- Task directions
Return exactly the lines below, starting with the one that has "Leu32→Tyr with target" and going on through the one that has "Asn58→Tyr, in CDR2, was".

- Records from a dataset
Content starts

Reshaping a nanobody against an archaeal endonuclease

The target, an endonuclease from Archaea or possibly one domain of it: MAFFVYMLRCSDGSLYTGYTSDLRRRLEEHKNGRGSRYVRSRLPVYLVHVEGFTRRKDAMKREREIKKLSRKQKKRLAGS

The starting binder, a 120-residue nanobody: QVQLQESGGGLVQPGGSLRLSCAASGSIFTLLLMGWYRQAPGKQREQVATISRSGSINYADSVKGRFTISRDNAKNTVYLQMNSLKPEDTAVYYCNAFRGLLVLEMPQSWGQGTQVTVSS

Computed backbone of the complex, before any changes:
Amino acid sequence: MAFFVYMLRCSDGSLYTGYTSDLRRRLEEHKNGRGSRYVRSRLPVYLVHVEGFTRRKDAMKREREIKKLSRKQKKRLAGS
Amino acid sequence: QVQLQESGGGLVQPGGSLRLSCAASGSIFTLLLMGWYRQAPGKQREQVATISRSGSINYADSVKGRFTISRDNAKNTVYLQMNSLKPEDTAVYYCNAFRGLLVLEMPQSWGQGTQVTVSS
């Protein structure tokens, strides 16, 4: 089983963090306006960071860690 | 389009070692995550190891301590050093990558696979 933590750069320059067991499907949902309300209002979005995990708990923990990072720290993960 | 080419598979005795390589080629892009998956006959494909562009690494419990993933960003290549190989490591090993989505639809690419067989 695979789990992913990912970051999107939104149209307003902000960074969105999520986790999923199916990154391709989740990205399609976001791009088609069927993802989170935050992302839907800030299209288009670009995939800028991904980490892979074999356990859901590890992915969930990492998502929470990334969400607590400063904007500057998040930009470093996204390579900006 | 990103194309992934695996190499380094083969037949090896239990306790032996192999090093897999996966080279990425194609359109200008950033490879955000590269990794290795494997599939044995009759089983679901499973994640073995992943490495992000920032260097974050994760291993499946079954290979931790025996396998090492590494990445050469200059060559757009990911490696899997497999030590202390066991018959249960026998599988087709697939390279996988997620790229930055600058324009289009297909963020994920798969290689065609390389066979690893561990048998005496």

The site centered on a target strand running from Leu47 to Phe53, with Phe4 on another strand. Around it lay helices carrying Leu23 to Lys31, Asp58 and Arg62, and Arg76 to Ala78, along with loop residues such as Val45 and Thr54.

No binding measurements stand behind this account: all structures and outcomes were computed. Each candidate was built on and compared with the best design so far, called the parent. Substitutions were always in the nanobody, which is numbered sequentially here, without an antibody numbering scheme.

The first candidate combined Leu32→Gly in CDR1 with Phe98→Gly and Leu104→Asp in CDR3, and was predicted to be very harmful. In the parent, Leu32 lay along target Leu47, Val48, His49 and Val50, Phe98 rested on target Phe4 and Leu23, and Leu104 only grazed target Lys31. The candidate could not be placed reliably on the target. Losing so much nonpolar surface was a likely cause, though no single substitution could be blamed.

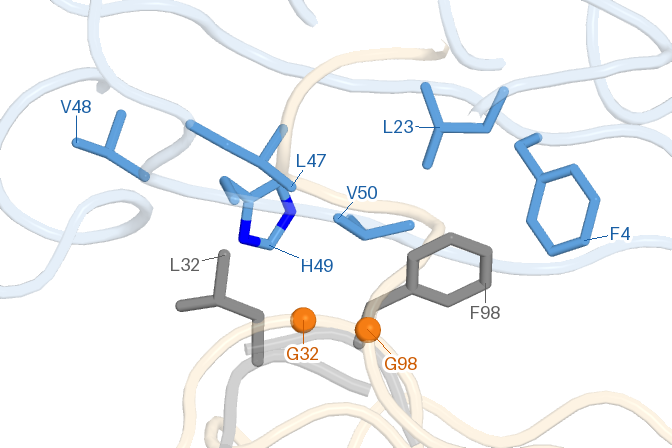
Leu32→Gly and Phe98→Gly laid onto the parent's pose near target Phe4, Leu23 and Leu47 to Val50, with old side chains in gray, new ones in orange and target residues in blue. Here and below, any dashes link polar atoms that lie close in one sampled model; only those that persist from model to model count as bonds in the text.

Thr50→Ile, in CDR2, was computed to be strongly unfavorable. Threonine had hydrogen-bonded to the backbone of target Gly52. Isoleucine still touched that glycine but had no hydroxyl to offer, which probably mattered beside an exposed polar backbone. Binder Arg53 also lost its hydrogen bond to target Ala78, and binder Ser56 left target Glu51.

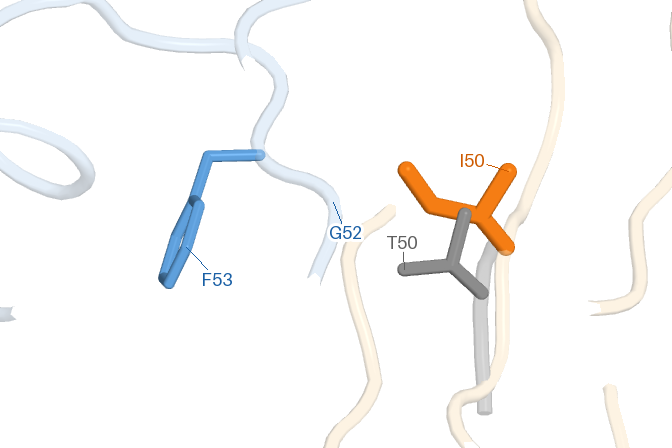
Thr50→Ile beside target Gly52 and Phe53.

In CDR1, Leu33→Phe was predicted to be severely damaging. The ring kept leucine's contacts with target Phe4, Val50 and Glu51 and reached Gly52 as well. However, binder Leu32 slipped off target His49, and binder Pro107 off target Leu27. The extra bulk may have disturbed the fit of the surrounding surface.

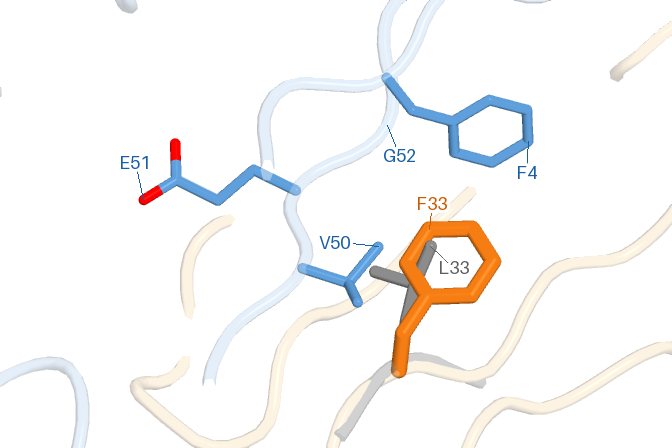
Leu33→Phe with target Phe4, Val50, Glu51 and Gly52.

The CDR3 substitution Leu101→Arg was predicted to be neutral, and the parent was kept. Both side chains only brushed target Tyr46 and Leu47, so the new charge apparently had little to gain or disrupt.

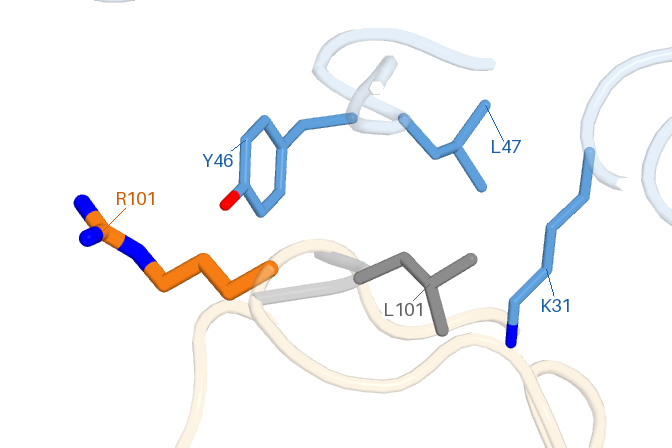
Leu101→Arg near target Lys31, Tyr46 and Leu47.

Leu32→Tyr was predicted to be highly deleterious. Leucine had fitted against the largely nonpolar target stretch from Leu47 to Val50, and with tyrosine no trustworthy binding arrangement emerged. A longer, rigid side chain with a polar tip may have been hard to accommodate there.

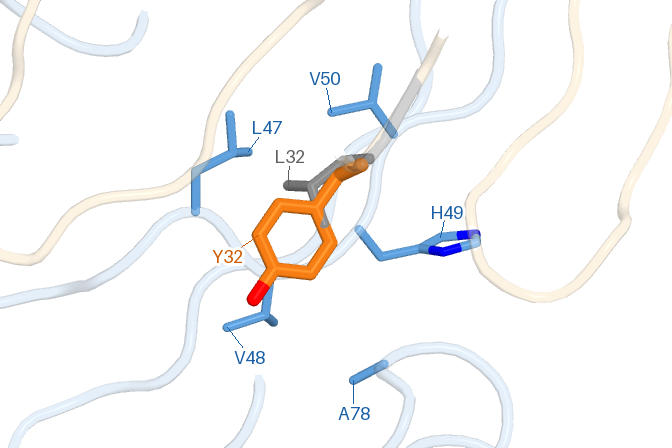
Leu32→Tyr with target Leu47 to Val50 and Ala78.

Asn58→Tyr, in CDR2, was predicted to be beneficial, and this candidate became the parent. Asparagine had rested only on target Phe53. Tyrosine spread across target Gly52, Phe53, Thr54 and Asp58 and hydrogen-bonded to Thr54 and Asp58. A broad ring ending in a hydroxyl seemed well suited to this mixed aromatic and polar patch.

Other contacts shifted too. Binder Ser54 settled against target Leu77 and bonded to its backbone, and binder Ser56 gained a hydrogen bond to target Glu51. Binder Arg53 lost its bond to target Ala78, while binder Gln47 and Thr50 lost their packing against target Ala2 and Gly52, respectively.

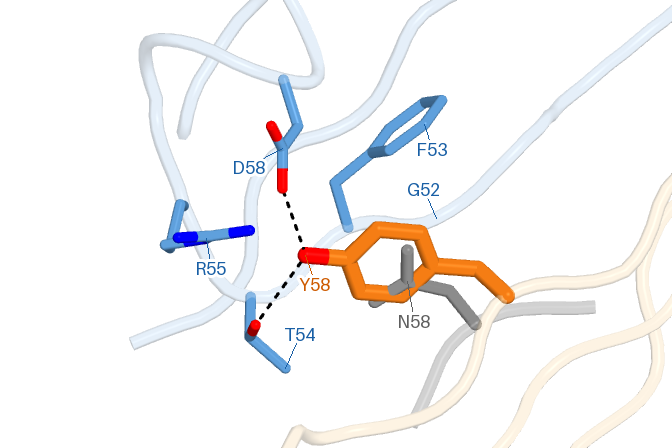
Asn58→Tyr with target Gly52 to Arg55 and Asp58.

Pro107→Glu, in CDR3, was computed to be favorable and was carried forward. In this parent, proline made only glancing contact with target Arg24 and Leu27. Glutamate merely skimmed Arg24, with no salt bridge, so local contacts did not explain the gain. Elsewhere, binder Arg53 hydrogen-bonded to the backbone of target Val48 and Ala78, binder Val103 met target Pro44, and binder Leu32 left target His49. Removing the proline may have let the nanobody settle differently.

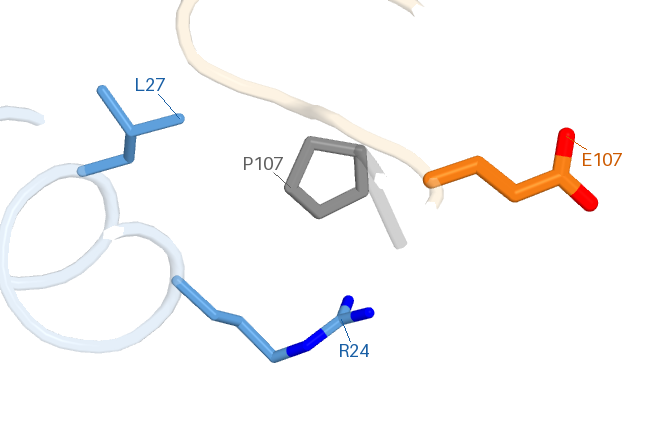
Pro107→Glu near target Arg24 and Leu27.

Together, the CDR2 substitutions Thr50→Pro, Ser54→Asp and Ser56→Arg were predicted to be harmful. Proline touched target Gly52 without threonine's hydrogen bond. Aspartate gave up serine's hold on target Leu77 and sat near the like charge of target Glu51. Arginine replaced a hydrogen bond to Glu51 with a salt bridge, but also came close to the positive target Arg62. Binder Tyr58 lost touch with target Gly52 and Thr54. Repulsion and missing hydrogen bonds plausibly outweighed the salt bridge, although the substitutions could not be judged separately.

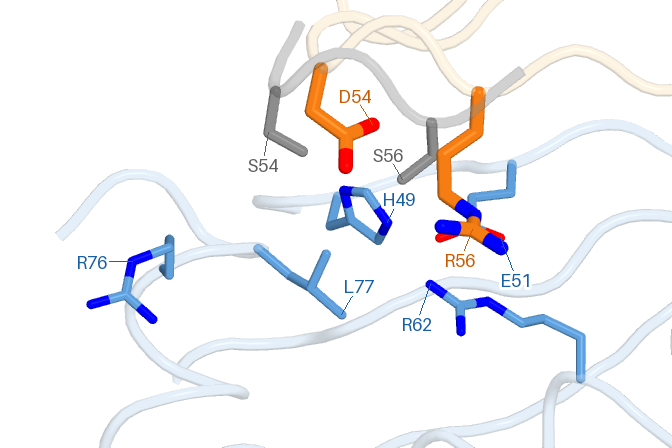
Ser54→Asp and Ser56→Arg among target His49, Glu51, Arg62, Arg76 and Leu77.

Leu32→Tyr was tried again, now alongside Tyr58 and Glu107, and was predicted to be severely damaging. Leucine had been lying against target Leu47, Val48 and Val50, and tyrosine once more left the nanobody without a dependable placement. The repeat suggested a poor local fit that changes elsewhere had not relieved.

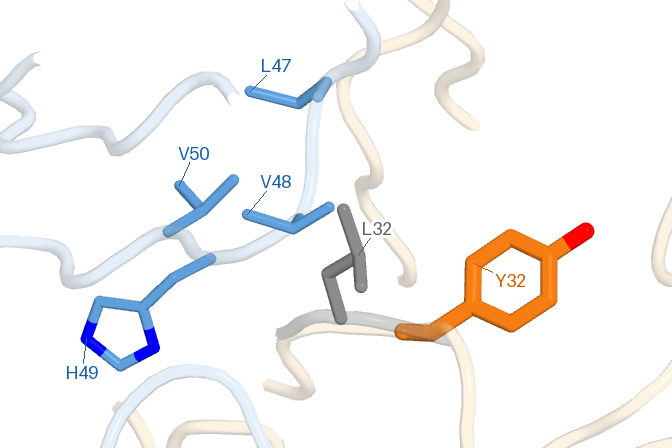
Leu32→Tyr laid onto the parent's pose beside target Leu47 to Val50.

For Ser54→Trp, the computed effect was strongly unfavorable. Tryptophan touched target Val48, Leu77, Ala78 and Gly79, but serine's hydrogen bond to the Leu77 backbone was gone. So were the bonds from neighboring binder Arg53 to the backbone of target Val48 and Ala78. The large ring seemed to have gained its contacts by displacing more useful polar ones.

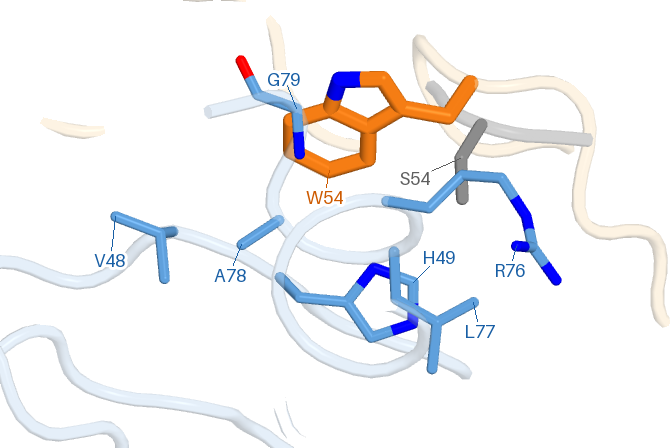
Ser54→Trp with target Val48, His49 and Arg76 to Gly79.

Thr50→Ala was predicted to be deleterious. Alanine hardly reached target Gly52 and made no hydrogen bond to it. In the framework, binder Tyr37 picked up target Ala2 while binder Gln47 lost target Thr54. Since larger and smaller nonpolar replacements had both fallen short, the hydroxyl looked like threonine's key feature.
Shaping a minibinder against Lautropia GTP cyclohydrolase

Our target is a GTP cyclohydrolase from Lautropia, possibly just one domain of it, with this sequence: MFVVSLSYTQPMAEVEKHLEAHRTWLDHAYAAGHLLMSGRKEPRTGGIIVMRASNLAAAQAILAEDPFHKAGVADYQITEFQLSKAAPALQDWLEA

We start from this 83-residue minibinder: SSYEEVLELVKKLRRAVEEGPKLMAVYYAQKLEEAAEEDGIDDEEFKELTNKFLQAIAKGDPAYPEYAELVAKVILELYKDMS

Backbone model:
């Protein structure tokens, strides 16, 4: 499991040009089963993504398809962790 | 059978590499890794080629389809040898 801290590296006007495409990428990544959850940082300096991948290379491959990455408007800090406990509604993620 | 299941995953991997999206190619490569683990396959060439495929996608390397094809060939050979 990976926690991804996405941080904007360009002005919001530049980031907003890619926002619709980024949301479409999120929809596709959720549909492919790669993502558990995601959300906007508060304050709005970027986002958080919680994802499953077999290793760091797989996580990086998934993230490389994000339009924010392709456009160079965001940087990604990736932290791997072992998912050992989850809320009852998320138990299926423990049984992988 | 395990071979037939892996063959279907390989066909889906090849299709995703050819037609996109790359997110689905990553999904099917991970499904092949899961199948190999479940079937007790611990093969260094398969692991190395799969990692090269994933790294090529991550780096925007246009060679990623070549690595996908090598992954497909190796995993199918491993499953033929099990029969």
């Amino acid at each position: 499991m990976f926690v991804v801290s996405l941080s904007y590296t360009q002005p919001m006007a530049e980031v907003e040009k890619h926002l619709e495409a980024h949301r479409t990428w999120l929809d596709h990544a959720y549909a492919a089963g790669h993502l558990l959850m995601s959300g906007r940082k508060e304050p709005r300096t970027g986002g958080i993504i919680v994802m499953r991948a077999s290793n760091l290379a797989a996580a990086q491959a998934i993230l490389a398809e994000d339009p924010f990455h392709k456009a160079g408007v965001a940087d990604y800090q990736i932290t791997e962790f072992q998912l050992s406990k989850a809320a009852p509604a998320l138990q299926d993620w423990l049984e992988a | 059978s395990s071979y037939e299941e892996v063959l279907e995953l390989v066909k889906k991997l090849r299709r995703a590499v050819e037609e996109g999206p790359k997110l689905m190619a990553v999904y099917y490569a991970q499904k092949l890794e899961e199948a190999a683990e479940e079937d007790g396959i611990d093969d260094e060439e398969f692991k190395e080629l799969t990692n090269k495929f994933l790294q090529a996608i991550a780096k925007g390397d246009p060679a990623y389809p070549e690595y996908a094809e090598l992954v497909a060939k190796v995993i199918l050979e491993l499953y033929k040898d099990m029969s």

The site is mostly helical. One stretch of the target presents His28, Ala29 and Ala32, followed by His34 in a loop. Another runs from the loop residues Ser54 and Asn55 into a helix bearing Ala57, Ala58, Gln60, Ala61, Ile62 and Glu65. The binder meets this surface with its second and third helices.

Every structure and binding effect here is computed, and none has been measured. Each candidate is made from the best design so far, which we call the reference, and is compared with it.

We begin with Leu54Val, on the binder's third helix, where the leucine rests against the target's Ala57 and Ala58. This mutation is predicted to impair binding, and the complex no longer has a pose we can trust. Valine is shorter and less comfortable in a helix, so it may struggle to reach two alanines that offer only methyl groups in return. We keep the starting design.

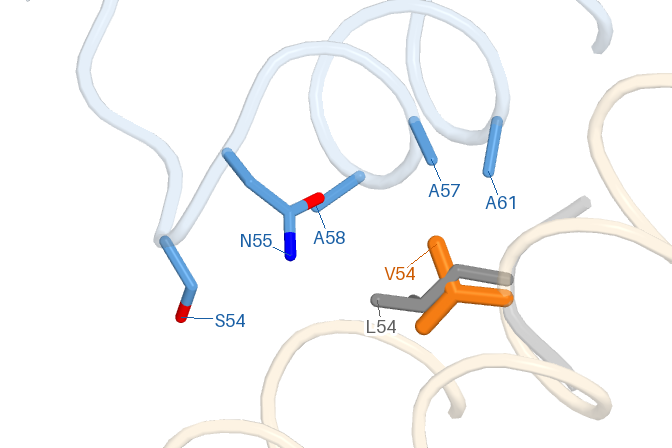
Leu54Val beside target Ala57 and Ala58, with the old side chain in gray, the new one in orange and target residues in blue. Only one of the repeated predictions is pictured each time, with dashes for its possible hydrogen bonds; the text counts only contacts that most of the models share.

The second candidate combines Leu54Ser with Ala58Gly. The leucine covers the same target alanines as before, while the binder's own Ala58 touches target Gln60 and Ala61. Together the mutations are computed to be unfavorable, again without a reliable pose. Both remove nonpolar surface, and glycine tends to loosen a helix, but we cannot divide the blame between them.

Content ends

- Your response
Leu32→Tyr with target Leu47 to Val50 and Ala78.

Asn58→Tyr, in CDR2, was predicted to be beneficial, and this candidate became the parent. Asparagine had rested only on target Phe53. Tyrosine spread across target Gly52, Phe53, Thr54 and Asp58 and hydrogen-bonded to Thr54 and Asp58. A broad ring ending in a hydroxyl seemed well suited to this mixed aromatic and polar patch.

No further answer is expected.